TASK.
Reproduce exactly the lines below from the one containing "The 65-residue binder" through the one containing "Changing Glu5 to", including both, and nothing else.

(Stored entries)
----------

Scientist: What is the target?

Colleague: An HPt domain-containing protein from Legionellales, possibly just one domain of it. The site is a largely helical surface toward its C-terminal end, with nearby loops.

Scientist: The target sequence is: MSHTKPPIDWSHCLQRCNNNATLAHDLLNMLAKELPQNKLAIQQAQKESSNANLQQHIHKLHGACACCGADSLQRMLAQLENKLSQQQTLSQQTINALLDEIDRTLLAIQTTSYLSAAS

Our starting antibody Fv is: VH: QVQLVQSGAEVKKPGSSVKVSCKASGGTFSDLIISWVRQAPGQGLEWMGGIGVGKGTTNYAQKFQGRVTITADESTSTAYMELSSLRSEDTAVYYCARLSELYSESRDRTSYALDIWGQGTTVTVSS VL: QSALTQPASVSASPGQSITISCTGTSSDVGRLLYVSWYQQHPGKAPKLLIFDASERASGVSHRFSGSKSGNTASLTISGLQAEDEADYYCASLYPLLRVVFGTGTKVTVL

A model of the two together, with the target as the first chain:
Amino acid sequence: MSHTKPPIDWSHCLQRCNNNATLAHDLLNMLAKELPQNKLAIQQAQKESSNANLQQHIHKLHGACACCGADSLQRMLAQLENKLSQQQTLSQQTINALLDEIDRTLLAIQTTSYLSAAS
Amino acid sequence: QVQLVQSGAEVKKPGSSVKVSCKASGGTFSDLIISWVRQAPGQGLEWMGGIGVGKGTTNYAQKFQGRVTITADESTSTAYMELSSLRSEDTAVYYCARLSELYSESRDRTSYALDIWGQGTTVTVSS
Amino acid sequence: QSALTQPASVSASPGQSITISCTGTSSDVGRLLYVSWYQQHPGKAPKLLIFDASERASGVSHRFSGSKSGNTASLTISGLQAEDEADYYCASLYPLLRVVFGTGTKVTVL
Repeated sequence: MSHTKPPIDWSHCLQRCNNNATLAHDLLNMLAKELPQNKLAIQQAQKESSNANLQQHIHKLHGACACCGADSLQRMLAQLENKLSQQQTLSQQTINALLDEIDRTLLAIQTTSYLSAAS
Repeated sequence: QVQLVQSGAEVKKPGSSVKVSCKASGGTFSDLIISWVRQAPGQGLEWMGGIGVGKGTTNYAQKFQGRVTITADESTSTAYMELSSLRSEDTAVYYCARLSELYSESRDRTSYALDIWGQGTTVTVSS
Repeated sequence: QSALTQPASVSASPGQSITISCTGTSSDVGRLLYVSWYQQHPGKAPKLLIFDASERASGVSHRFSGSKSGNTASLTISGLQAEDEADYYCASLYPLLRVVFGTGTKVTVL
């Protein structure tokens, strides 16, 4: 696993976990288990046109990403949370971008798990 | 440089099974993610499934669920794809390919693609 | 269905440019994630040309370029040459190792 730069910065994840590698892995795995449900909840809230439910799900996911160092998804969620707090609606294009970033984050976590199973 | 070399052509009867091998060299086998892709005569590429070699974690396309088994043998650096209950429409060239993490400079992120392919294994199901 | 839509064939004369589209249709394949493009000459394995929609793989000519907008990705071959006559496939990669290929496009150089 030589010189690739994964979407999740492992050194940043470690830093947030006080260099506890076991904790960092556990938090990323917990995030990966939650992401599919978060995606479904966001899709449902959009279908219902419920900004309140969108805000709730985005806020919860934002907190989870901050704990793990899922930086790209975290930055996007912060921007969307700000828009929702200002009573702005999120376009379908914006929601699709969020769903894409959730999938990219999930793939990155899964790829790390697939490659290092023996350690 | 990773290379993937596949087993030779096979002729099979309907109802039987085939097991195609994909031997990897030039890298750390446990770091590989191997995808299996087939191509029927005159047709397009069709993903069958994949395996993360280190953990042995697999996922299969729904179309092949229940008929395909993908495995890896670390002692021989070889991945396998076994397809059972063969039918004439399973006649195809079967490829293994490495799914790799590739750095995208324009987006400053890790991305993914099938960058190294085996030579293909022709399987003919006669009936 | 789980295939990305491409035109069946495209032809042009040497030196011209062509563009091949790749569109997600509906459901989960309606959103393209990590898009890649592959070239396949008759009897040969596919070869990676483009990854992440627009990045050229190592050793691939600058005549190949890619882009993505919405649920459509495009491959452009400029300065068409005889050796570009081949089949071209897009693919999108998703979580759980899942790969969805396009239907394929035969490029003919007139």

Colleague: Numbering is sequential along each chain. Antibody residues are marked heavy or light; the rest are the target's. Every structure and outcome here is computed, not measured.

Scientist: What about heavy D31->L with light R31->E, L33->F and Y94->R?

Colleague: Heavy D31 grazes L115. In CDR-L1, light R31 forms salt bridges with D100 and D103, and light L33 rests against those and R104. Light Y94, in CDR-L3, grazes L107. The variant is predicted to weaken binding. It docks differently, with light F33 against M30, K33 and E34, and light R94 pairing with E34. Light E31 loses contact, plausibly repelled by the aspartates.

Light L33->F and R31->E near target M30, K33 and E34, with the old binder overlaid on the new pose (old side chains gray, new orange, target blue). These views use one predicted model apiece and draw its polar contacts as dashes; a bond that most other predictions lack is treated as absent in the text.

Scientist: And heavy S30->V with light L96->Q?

----------

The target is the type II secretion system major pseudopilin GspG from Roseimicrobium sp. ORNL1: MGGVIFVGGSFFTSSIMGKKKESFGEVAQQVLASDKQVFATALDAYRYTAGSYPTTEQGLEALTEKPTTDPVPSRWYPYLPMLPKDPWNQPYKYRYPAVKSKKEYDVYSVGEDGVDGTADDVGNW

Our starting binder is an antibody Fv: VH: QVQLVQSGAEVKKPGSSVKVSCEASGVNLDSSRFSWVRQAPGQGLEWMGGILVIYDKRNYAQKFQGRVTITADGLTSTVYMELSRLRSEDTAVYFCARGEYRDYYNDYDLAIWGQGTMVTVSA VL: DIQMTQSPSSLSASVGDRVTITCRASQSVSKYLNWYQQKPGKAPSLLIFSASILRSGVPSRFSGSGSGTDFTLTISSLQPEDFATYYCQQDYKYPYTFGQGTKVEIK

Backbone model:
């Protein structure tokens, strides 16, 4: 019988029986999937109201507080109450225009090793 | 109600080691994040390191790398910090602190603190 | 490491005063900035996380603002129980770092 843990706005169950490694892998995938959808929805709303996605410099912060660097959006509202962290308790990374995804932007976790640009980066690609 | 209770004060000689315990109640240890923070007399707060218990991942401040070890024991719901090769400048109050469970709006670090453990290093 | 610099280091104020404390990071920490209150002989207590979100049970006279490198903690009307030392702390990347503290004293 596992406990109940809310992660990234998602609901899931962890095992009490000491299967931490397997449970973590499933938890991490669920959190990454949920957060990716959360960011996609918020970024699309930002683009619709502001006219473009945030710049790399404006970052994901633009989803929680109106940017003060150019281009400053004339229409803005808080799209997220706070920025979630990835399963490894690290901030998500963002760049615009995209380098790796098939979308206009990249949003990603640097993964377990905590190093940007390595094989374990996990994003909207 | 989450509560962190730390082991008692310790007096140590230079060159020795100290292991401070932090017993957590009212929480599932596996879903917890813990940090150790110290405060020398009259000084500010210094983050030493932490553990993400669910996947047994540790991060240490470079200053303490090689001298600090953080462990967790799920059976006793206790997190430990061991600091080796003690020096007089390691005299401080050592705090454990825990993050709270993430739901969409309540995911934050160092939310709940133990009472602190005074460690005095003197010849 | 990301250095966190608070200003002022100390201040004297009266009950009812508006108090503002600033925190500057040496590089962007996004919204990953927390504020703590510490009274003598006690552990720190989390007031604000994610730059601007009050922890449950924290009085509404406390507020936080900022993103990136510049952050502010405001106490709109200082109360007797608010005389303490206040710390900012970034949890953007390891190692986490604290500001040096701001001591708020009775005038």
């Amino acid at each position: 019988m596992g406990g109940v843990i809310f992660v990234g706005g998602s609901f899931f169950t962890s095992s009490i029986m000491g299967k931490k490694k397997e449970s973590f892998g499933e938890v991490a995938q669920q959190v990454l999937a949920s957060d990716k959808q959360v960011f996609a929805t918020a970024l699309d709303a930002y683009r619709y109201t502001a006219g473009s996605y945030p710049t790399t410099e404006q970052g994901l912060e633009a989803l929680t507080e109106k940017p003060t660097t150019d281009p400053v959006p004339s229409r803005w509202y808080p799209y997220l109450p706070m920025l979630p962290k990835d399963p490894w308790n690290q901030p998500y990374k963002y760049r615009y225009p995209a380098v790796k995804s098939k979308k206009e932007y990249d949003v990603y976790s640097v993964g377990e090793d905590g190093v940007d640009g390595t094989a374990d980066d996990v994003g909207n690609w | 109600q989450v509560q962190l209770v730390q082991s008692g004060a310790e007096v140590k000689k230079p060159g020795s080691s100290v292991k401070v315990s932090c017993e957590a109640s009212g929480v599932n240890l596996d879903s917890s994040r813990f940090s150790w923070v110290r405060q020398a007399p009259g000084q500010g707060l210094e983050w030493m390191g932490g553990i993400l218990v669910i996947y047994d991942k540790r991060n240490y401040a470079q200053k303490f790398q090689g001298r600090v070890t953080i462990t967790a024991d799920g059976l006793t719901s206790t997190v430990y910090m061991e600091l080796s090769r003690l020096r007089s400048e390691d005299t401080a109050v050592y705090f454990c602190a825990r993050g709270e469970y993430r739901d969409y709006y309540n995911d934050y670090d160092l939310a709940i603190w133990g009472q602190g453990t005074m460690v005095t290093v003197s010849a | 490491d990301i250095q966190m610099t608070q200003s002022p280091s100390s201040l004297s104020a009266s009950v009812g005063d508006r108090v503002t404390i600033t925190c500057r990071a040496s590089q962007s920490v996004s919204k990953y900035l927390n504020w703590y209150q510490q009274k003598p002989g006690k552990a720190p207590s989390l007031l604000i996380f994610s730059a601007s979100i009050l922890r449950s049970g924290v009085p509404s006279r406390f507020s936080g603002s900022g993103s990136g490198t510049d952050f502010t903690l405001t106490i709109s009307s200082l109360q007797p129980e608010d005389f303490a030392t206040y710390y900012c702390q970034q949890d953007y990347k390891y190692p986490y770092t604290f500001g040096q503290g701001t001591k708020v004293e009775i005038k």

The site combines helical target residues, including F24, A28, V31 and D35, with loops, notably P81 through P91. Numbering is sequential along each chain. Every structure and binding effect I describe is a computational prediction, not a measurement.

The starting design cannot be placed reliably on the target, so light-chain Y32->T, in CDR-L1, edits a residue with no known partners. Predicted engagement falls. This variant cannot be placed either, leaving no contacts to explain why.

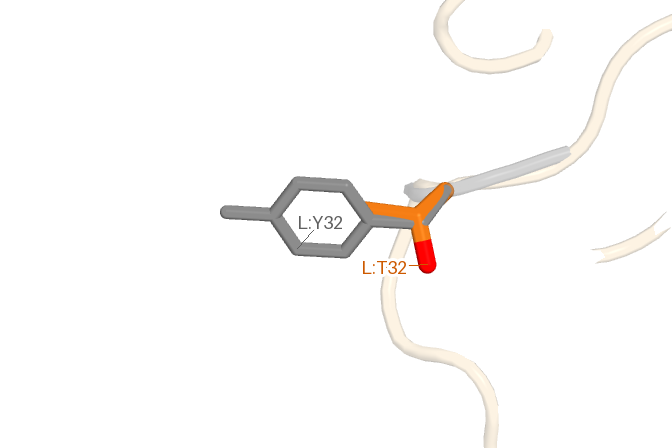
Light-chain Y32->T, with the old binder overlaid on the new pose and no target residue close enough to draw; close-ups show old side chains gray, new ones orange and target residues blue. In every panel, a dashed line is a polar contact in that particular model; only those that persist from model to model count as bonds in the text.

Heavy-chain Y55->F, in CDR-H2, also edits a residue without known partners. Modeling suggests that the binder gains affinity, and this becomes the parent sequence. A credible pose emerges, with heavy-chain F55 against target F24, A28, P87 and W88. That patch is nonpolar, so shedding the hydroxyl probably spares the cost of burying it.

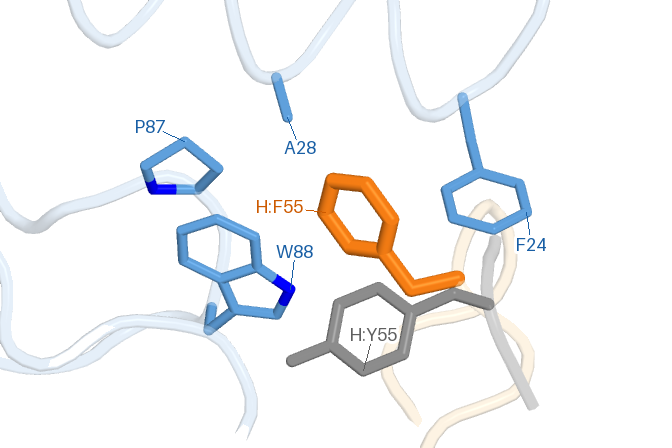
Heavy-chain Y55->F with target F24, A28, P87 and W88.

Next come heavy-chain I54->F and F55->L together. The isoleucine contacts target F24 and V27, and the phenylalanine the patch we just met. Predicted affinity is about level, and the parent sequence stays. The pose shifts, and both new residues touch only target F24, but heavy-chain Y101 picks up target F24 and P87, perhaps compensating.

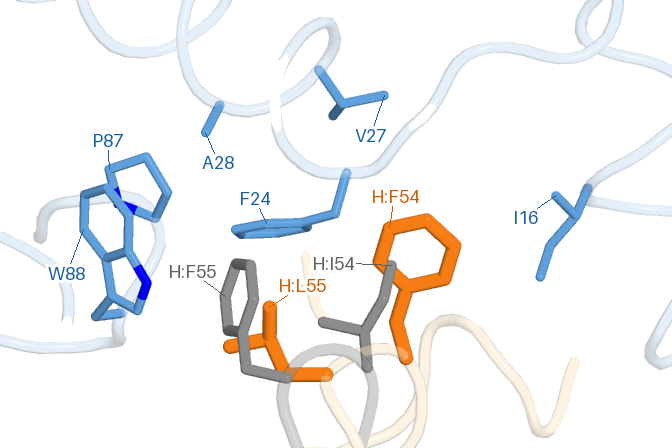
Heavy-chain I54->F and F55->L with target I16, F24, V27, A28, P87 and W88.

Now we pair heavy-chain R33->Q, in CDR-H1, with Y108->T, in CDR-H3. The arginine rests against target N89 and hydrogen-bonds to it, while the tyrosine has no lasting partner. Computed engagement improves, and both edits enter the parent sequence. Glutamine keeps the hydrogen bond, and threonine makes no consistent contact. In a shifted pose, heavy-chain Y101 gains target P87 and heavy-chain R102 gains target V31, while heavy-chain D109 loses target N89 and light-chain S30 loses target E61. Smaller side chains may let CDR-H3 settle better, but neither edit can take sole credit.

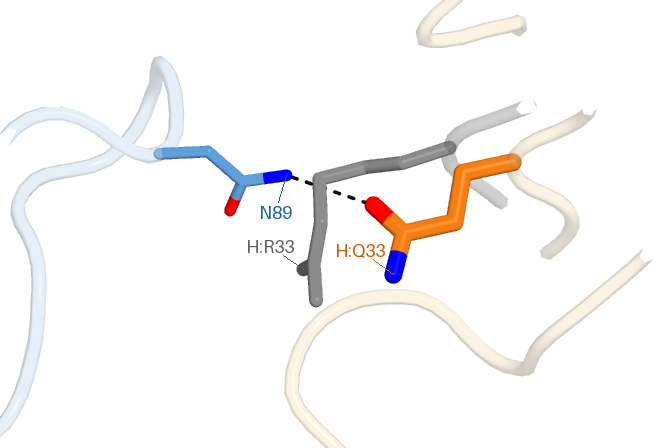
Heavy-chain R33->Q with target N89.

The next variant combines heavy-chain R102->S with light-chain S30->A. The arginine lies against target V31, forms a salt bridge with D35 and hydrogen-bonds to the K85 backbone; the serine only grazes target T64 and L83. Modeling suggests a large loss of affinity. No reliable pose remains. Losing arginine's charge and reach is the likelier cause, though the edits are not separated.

----------

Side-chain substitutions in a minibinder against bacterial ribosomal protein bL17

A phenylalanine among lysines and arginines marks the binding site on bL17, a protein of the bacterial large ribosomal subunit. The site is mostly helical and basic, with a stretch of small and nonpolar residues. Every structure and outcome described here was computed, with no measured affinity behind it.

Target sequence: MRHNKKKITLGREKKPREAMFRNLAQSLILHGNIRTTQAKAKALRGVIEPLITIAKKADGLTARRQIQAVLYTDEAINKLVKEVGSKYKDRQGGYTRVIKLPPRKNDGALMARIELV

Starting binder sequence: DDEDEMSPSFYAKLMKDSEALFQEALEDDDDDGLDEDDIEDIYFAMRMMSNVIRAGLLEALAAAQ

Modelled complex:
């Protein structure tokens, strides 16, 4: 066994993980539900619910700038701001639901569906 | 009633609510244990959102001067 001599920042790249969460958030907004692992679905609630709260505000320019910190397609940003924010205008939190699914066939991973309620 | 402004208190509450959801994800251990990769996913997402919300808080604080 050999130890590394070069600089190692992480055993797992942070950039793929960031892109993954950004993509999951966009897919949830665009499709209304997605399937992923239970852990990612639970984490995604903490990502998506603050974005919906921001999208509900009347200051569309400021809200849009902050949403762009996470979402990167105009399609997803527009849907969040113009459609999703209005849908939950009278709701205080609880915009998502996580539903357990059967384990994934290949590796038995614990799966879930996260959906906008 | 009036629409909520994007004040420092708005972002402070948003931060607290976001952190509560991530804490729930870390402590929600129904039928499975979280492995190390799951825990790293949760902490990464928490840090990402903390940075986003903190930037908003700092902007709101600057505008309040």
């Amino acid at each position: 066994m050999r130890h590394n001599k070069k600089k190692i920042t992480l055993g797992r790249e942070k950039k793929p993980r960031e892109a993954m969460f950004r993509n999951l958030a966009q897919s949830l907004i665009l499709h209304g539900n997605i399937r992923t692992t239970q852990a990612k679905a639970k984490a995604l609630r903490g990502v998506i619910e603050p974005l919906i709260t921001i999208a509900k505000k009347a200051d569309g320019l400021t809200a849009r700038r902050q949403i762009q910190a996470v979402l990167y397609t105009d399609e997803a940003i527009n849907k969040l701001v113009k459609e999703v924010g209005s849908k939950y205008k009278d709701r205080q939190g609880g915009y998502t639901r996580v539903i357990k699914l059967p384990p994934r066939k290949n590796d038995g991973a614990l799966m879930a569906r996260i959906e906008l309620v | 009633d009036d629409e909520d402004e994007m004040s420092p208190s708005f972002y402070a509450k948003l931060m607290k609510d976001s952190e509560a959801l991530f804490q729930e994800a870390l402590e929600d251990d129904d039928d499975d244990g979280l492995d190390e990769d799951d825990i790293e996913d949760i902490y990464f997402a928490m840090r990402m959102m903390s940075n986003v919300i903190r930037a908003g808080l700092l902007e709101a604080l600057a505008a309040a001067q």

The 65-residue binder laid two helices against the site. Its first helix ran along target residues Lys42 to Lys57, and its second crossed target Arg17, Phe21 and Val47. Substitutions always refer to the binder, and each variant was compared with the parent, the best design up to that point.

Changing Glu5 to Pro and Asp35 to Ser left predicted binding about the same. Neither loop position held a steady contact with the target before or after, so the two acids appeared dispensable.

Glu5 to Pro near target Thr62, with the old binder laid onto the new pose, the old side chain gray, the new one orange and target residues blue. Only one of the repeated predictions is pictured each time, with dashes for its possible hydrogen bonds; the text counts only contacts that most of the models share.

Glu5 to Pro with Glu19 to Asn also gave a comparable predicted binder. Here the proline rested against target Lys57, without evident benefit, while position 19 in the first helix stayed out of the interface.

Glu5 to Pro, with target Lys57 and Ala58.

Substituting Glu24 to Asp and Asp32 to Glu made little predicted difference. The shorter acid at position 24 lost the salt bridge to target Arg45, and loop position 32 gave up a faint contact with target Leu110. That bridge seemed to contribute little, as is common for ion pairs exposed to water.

----------

RESULT FOR THIS EXERCISE.
The 65-residue binder laid two helices against the site. Its first helix ran along target residues Lys42 to Lys57, and its second crossed target Arg17, Phe21 and Val47. Substitutions always refer to the binder, and each variant was compared with the parent, the best design up to that point.

Changing Glu5 to Pro and Asp35 to Ser left predicted binding about the same. Neither loop position held a steady contact with the target before or after, so the two acids appeared dispensable.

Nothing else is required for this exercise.